Output the entries below exactly as written, omitting pictures.

* [INFORMATION SUPPLIED]
•••••
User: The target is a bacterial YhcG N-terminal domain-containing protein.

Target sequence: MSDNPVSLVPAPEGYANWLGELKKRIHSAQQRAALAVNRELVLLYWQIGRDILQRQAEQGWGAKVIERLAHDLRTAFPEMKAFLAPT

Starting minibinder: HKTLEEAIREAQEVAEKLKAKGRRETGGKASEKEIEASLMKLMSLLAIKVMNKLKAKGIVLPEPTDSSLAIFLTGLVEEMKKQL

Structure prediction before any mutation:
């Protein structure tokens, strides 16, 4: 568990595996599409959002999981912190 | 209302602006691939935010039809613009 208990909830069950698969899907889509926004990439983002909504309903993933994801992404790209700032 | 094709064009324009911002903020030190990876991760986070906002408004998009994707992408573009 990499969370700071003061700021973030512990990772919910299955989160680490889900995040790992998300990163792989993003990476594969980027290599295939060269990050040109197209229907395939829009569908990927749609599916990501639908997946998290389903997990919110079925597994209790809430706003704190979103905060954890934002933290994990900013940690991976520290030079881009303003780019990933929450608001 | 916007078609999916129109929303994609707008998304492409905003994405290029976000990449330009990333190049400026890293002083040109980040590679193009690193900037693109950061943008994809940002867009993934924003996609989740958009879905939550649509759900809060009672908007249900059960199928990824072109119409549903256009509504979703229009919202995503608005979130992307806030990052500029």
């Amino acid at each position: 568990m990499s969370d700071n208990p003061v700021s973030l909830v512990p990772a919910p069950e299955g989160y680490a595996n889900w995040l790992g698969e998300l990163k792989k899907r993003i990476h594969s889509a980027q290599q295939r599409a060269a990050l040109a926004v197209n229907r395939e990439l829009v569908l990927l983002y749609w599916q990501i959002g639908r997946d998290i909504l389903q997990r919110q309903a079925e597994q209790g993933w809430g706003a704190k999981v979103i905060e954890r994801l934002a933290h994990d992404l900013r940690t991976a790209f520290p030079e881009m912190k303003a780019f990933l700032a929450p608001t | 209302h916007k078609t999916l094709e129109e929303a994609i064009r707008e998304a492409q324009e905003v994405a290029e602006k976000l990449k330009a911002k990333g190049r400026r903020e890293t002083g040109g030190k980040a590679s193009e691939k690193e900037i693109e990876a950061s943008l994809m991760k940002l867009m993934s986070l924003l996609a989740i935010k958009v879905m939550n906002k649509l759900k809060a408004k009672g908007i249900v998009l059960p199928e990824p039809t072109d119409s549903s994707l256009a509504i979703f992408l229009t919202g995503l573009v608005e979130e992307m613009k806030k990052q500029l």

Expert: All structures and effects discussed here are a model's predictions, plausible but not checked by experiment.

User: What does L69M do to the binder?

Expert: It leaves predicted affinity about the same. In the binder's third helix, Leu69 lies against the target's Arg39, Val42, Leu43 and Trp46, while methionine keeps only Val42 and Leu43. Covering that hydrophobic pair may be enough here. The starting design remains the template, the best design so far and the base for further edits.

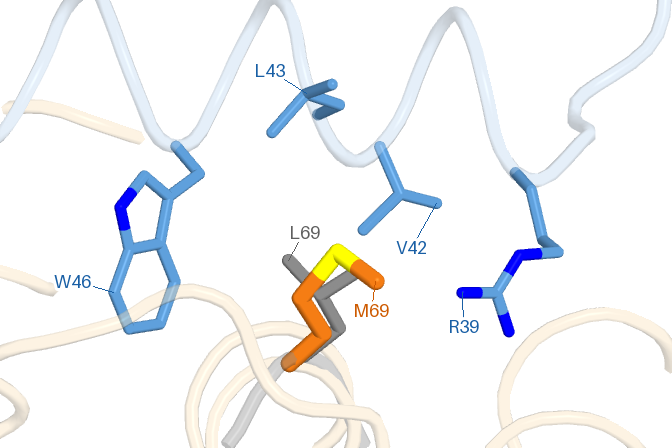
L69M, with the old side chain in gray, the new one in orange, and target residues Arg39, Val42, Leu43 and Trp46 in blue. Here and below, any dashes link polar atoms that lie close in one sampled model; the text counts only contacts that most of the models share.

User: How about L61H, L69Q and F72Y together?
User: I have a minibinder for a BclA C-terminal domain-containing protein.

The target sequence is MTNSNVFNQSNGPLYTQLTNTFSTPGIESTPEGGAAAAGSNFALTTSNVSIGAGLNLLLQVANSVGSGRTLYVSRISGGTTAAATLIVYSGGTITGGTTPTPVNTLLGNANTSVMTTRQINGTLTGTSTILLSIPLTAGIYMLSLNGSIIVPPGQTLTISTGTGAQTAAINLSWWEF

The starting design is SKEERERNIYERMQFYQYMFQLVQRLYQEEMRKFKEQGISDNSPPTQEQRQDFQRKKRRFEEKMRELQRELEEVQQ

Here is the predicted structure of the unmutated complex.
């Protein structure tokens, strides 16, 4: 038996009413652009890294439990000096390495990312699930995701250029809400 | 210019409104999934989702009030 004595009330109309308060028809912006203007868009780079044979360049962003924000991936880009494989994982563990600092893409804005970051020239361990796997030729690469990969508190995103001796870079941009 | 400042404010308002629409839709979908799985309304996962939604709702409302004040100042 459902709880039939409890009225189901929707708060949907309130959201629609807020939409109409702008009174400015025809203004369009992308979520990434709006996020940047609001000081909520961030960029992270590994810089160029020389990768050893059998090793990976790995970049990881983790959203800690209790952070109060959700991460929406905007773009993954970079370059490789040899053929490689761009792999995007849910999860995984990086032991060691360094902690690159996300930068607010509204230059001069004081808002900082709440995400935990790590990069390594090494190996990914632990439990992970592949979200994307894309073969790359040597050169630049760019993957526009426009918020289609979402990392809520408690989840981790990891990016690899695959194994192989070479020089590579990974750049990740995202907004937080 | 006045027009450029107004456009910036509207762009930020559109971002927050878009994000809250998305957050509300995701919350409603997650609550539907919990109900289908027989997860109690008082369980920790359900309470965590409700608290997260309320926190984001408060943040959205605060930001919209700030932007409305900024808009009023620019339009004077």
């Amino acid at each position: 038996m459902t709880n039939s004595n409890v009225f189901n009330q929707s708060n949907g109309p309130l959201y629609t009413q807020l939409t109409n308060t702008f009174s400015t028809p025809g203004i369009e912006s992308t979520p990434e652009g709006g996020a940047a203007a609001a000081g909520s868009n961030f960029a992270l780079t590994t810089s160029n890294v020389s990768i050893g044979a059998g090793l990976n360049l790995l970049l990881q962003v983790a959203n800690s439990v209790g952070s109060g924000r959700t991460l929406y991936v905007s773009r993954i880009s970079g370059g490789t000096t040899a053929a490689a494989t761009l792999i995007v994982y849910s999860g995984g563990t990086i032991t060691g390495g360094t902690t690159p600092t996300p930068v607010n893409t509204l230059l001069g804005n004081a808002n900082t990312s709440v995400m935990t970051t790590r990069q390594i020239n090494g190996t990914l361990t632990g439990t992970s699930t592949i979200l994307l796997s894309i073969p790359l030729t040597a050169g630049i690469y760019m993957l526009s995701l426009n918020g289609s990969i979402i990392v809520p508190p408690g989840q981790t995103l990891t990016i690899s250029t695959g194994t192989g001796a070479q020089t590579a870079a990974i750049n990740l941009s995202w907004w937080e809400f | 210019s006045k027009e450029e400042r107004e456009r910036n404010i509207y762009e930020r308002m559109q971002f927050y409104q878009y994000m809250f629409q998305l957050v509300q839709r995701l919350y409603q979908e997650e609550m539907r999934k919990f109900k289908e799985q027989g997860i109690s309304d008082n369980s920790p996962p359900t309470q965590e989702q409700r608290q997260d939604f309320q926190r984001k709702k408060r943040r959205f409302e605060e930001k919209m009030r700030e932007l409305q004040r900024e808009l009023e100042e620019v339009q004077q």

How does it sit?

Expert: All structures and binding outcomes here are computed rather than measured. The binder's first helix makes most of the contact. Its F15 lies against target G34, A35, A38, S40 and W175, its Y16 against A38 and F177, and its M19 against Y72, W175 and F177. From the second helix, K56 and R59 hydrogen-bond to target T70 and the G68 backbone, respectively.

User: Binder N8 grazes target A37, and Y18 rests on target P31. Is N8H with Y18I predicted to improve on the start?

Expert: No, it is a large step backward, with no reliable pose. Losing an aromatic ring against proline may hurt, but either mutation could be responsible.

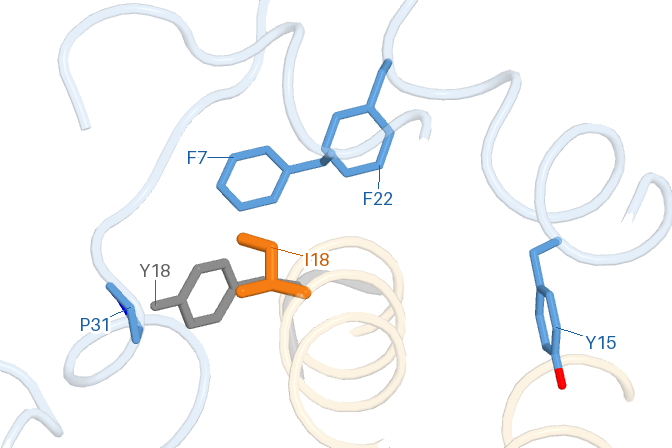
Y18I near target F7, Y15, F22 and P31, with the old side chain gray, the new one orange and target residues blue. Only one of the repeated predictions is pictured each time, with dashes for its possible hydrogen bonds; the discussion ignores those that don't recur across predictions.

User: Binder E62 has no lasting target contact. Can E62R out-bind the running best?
•••••
* [COMPLETED EXERCISE]
User: The target is a bacterial YhcG N-terminal domain-containing protein.

Target sequence: MSDNPVSLVPAPEGYANWLGELKKRIHSAQQRAALAVNRELVLLYWQIGRDILQRQAEQGWGAKVIERLAHDLRTAFPEMKAFLAPT

Starting minibinder: HKTLEEAIREAQEVAEKLKAKGRRETGGKASEKEIEASLMKLMSLLAIKVMNKLKAKGIVLPEPTDSSLAIFLTGLVEEMKKQL

Structure prediction before any mutation:
């Protein structure tokens, strides 16, 4: 568990595996599409959002999981912190 | 209302602006691939935010039809613009 208990909830069950698969899907889509926004990439983002909504309903993933994801992404790209700032 | 094709064009324009911002903020030190990876991760986070906002408004998009994707992408573009 990499969370700071003061700021973030512990990772919910299955989160680490889900995040790992998300990163792989993003990476594969980027290599295939060269990050040109197209229907395939829009569908990927749609599916990501639908997946998290389903997990919110079925597994209790809430706003704190979103905060954890934002933290994990900013940690991976520290030079881009303003780019990933929450608001 | 916007078609999916129109929303994609707008998304492409905003994405290029976000990449330009990333190049400026890293002083040109980040590679193009690193900037693109950061943008994809940002867009993934924003996609989740958009879905939550649509759900809060009672908007249900059960199928990824072109119409549903256009509504979703229009919202995503608005979130992307806030990052500029």
């Amino acid at each position: 568990m990499s969370d700071n208990p003061v700021s973030l909830v512990p990772a919910p069950e299955g989160y680490a595996n889900w995040l790992g698969e998300l990163k792989k899907r993003i990476h594969s889509a980027q290599q295939r599409a060269a990050l040109a926004v197209n229907r395939e990439l829009v569908l990927l983002y749609w599916q990501i959002g639908r997946d998290i909504l389903q997990r919110q309903a079925e597994q209790g993933w809430g706003a704190k999981v979103i905060e954890r994801l934002a933290h994990d992404l900013r940690t991976a790209f520290p030079e881009m912190k303003a780019f990933l700032a929450p608001t | 209302h916007k078609t999916l094709e129109e929303a994609i064009r707008e998304a492409q324009e905003v994405a290029e602006k976000l990449k330009a911002k990333g190049r400026r903020e890293t002083g040109g030190k980040a590679s193009e691939k690193e900037i693109e990876a950061s943008l994809m991760k940002l867009m993934s986070l924003l996609a989740i935010k958009v879905m939550n906002k649509l759900k809060a408004k009672g908007i249900v998009l059960p199928e990824p039809t072109d119409s549903s994707l256009a509504i979703f992408l229009t919202g995503l573009v608005e979130e992307m613009k806030k990052q500029l």

Expert: All structures and effects discussed here are a model's predictions, plausible but not checked by experiment.

User: What does L69M do to the binder?

Expert: It leaves predicted affinity about the same. In the binder's third helix, Leu69 lies against the target's Arg39, Val42, Leu43 and Trp46, while methionine keeps only Val42 and Leu43. Covering that hydrophobic pair may be enough here. The starting design remains the template, the best design so far and the base for further edits.

L69M, with the old side chain in gray, the new one in orange, and target residues Arg39, Val42, Leu43 and Trp46 in blue. Here and below, any dashes link polar atoms that lie close in one sampled model; the text counts only contacts that most of the models share.

User: How about L61H, L69Q and F72Y together?
User: I have a minibinder for a BclA C-terminal domain-containing protein.

The target sequence is MTNSNVFNQSNGPLYTQLTNTFSTPGIESTPEGGAAAAGSNFALTTSNVSIGAGLNLLLQVANSVGSGRTLYVSRISGGTTAAATLIVYSGGTITGGTTPTPVNTLLGNANTSVMTTRQINGTLTGTSTILLSIPLTAGIYMLSLNGSIIVPPGQTLTISTGTGAQTAAINLSWWEF

The starting design is SKEERERNIYERMQFYQYMFQLVQRLYQEEMRKFKEQGISDNSPPTQEQRQDFQRKKRRFEEKMRELQRELEEVQQ

Here is the predicted structure of the unmutated complex.
């Protein structure tokens, strides 16, 4: 038996009413652009890294439990000096390495990312699930995701250029809400 | 210019409104999934989702009030 004595009330109309308060028809912006203007868009780079044979360049962003924000991936880009494989994982563990600092893409804005970051020239361990796997030729690469990969508190995103001796870079941009 | 400042404010308002629409839709979908799985309304996962939604709702409302004040100042 459902709880039939409890009225189901929707708060949907309130959201629609807020939409109409702008009174400015025809203004369009992308979520990434709006996020940047609001000081909520961030960029992270590994810089160029020389990768050893059998090793990976790995970049990881983790959203800690209790952070109060959700991460929406905007773009993954970079370059490789040899053929490689761009792999995007849910999860995984990086032991060691360094902690690159996300930068607010509204230059001069004081808002900082709440995400935990790590990069390594090494190996990914632990439990992970592949979200994307894309073969790359040597050169630049760019993957526009426009918020289609979402990392809520408690989840981790990891990016690899695959194994192989070479020089590579990974750049990740995202907004937080 | 006045027009450029107004456009910036509207762009930020559109971002927050878009994000809250998305957050509300995701919350409603997650609550539907919990109900289908027989997860109690008082369980920790359900309470965590409700608290997260309320926190984001408060943040959205605060930001919209700030932007409305900024808009009023620019339009004077």
């Amino acid at each position: 038996m459902t709880n039939s004595n409890v009225f189901n009330q929707s708060n949907g109309p309130l959201y629609t009413q807020l939409t109409n308060t702008f009174s400015t028809p025809g203004i369009e912006s992308t979520p990434e652009g709006g996020a940047a203007a609001a000081g909520s868009n961030f960029a992270l780079t590994t810089s160029n890294v020389s990768i050893g044979a059998g090793l990976n360049l790995l970049l990881q962003v983790a959203n800690s439990v209790g952070s109060g924000r959700t991460l929406y991936v905007s773009r993954i880009s970079g370059g490789t000096t040899a053929a490689a494989t761009l792999i995007v994982y849910s999860g995984g563990t990086i032991t060691g390495g360094t902690t690159p600092t996300p930068v607010n893409t509204l230059l001069g804005n004081a808002n900082t990312s709440v995400m935990t970051t790590r990069q390594i020239n090494g190996t990914l361990t632990g439990t992970s699930t592949i979200l994307l796997s894309i073969p790359l030729t040597a050169g630049i690469y760019m993957l526009s995701l426009n918020g289609s990969i979402i990392v809520p508190p408690g989840q981790t995103l990891t990016i690899s250029t695959g194994t192989g001796a070479q020089t590579a870079a990974i750049n990740l941009s995202w907004w937080e809400f | 210019s006045k027009e450029e400042r107004e456009r910036n404010i509207y762009e930020r308002m559109q971002f927050y409104q878009y994000m809250f629409q998305l957050v509300q839709r995701l919350y409603q979908e997650e609550m539907r999934k919990f109900k289908e799985q027989g997860i109690s309304d008082n369980s920790p996962p359900t309470q965590e989702q409700r608290q997260d939604f309320q926190r984001k709702k408060r943040r959205f409302e605060e930001k919209m009030r700030e932007l409305q004040r900024e808009l009023e100042e620019v339009q004077q």

How does it sit?

Expert: All structures and binding outcomes here are computed rather than measured. The binder's first helix makes most of the contact. Its F15 lies against target G34, A35, A38, S40 and W175, its Y16 against A38 and F177, and its M19 against Y72, W175 and F177. From the second helix, K56 and R59 hydrogen-bond to target T70 and the G68 backbone, respectively.

User: Binder N8 grazes target A37, and Y18 rests on target P31. Is N8H with Y18I predicted to improve on the start?

Expert: No, it is a large step backward, with no reliable pose. Losing an aromatic ring against proline may hurt, but either mutation could be responsible.

Y18I near target F7, Y15, F22 and P31, with the old side chain gray, the new one orange and target residues blue. Only one of the repeated predictions is pictured each time, with dashes for its possible hydrogen bonds; the discussion ignores those that don't recur across predictions.

User: Binder E62 has no lasting target contact. Can E62R out-bind the running best?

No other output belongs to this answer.